===== Provided records

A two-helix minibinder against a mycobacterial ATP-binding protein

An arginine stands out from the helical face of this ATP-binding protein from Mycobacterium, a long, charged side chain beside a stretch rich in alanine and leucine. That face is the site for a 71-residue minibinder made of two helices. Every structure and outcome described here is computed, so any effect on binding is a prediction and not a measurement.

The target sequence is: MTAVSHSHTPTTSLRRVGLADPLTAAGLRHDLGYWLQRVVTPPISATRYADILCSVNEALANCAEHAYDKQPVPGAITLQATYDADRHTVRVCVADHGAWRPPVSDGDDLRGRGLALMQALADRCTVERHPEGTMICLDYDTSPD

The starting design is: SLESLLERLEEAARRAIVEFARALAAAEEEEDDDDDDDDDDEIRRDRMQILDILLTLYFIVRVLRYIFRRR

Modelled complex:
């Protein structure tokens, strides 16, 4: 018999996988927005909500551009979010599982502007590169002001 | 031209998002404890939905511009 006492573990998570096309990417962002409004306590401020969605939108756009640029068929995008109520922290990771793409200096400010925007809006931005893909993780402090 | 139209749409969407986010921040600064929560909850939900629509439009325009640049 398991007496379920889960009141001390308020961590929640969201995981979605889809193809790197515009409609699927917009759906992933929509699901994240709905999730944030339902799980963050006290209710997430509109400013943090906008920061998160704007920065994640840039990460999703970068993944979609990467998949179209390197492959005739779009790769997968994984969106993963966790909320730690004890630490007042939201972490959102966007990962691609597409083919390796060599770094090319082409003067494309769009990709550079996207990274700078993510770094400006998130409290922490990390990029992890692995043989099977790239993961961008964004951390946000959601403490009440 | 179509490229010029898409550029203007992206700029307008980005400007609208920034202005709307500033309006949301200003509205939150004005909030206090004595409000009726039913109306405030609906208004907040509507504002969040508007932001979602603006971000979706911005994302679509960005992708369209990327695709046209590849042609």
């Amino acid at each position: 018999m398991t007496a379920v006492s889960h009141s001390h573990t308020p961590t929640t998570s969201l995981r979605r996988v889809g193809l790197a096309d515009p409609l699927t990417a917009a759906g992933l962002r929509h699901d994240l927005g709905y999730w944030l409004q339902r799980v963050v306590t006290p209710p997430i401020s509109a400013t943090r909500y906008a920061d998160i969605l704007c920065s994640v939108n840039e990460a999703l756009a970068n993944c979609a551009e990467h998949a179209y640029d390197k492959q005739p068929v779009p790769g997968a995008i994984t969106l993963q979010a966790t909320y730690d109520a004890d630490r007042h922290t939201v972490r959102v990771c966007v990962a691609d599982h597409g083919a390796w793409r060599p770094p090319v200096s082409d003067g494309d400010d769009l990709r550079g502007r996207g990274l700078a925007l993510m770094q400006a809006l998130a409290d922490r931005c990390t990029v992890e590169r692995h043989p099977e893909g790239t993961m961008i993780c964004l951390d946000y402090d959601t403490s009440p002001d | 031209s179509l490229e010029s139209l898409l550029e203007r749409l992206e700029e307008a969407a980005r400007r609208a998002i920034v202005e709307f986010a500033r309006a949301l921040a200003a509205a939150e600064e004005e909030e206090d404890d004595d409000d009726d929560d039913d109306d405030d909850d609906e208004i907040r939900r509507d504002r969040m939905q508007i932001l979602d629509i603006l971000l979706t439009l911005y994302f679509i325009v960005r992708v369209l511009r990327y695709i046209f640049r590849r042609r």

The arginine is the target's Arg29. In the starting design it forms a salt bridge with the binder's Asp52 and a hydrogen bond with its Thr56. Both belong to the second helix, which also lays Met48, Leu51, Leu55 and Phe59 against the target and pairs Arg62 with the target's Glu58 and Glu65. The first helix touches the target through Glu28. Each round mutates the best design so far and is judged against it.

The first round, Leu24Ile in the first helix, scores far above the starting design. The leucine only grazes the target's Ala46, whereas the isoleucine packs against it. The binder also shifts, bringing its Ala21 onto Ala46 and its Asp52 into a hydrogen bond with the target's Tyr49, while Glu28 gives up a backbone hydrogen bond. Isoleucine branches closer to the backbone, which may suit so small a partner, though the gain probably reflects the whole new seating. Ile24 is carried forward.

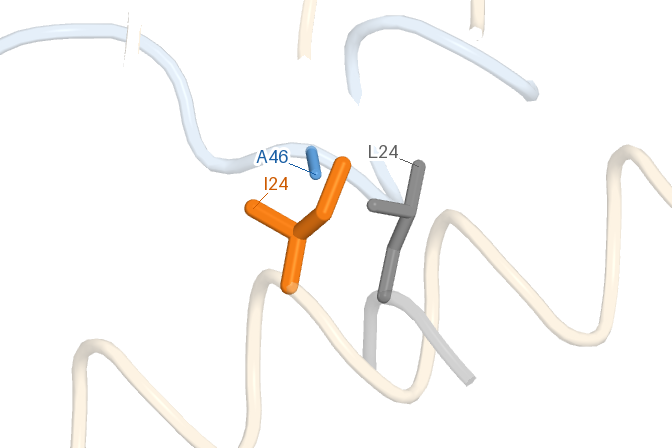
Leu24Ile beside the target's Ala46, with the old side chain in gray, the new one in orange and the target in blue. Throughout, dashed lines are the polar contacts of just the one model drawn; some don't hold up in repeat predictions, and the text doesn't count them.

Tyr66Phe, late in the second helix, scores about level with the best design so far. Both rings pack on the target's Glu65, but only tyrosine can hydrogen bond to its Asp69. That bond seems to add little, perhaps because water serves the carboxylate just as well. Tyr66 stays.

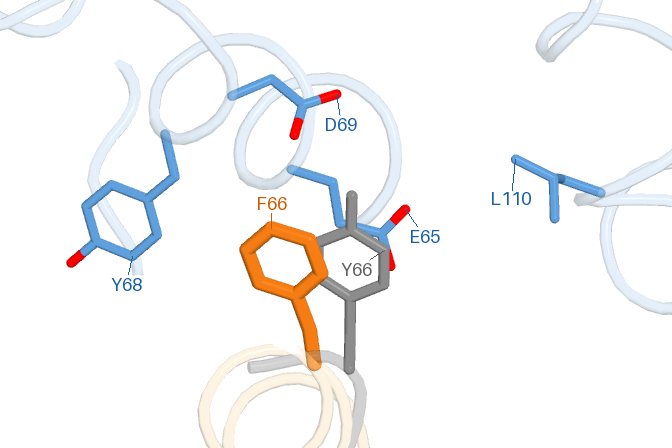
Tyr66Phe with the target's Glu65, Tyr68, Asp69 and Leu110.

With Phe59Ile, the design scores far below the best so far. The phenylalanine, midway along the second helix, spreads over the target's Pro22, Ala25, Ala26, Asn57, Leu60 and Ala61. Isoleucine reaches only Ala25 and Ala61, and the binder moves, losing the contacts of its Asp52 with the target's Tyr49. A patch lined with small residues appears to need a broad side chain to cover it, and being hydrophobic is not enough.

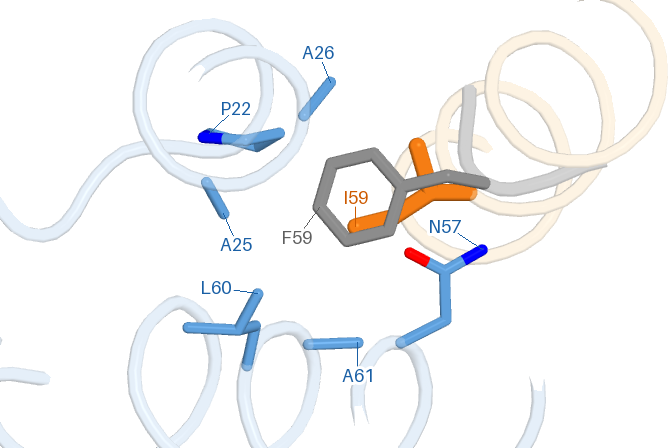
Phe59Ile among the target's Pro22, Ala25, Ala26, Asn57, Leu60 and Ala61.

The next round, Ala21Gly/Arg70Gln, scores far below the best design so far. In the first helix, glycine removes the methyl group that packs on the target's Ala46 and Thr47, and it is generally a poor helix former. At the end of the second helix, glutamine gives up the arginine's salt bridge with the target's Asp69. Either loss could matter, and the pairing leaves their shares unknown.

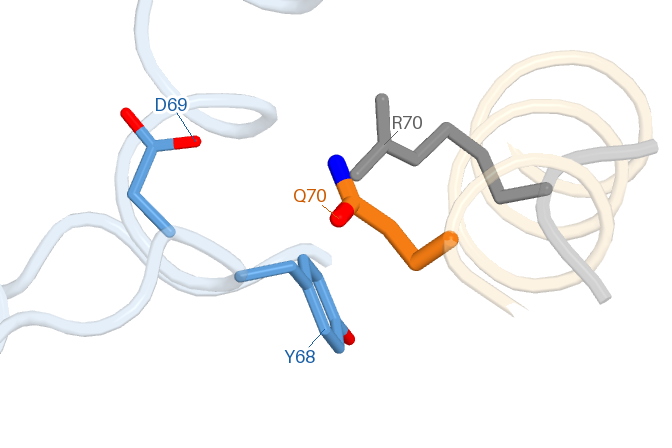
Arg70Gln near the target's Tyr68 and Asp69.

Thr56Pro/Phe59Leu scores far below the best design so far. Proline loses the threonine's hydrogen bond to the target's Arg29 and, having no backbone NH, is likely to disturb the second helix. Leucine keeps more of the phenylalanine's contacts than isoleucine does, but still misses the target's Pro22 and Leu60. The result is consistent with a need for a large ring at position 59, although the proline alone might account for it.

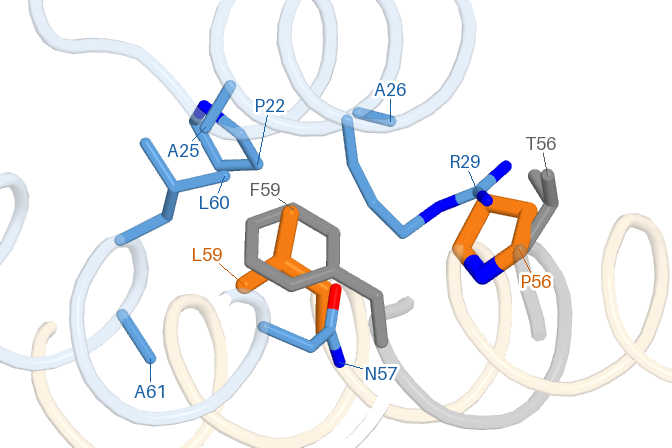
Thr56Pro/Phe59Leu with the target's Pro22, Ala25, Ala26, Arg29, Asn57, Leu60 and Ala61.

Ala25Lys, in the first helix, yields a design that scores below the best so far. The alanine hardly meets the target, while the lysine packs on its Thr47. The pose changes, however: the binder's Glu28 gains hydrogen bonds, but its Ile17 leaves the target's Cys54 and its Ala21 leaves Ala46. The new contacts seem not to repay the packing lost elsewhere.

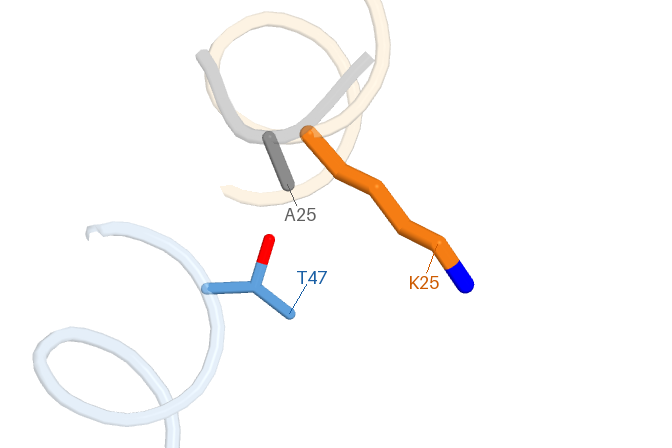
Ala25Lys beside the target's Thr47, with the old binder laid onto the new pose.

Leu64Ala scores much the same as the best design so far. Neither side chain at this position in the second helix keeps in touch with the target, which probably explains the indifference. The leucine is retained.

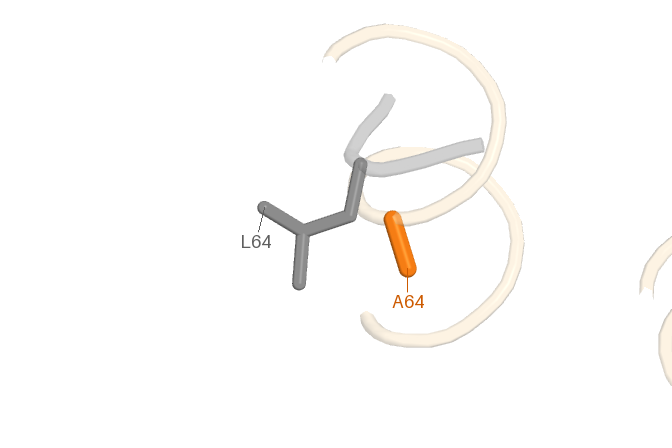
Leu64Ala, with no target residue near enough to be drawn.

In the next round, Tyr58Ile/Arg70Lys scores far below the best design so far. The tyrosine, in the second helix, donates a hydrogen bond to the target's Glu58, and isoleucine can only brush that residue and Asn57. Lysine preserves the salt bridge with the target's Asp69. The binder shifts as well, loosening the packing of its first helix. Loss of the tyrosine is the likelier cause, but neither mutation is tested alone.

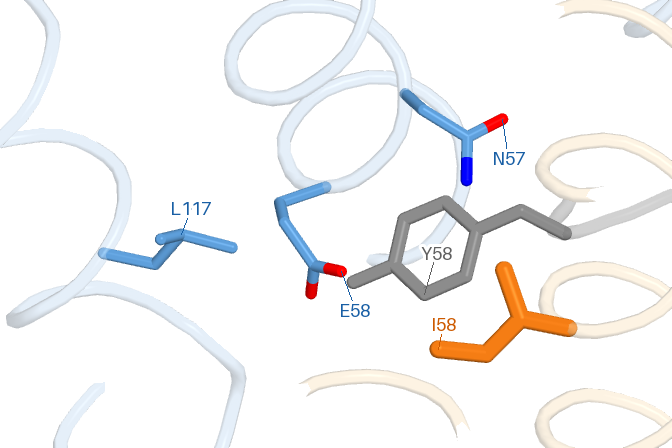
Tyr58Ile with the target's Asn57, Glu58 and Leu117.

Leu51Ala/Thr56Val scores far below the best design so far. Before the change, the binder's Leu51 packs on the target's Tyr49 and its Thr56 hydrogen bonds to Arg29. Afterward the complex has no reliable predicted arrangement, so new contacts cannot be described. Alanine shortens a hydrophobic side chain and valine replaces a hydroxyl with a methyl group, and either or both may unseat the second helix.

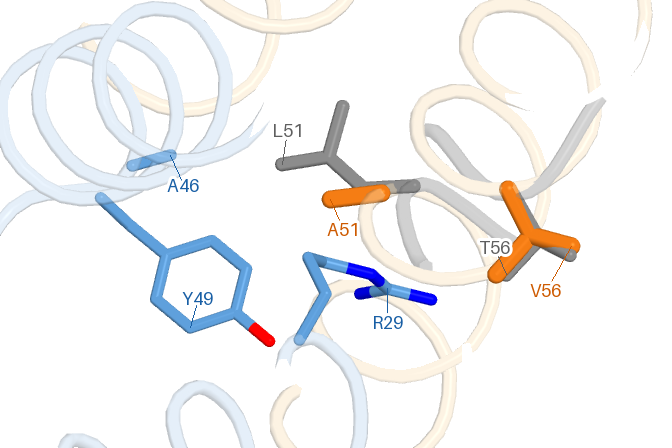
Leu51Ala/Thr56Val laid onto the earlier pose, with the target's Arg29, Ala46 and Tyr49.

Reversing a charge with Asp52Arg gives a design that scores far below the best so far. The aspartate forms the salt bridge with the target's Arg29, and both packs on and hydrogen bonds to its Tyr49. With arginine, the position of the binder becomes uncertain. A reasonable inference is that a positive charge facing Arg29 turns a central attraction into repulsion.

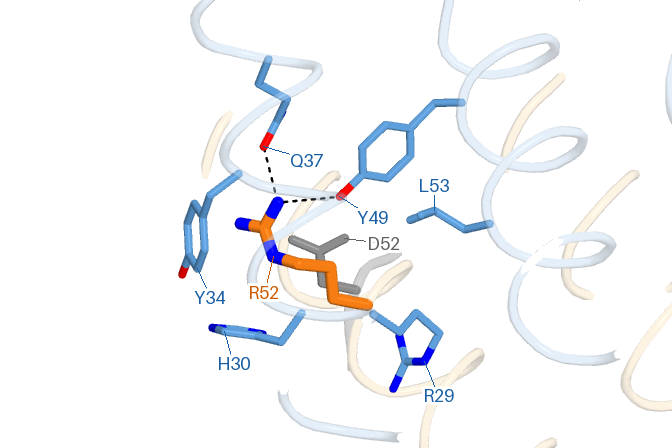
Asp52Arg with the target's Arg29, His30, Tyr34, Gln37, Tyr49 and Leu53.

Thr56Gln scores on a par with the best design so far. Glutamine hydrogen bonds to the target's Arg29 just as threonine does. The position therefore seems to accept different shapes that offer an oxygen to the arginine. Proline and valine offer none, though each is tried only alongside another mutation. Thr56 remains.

==========

◆ **Problem**
Up to and including the line with "An arginine stands", repeat the entries exactly, beginning at their first line.

◆ **Task response**
A two-helix minibinder against a mycobacterial ATP-binding protein

An arginine stands out from the helical face of this ATP-binding protein from Mycobacterium, a long, charged side chain beside a stretch rich in alanine and leucine. That face is the site for a 71-residue minibinder made of two helices. Every structure and outcome described here is computed, so any effect on binding is a prediction and not a measurement.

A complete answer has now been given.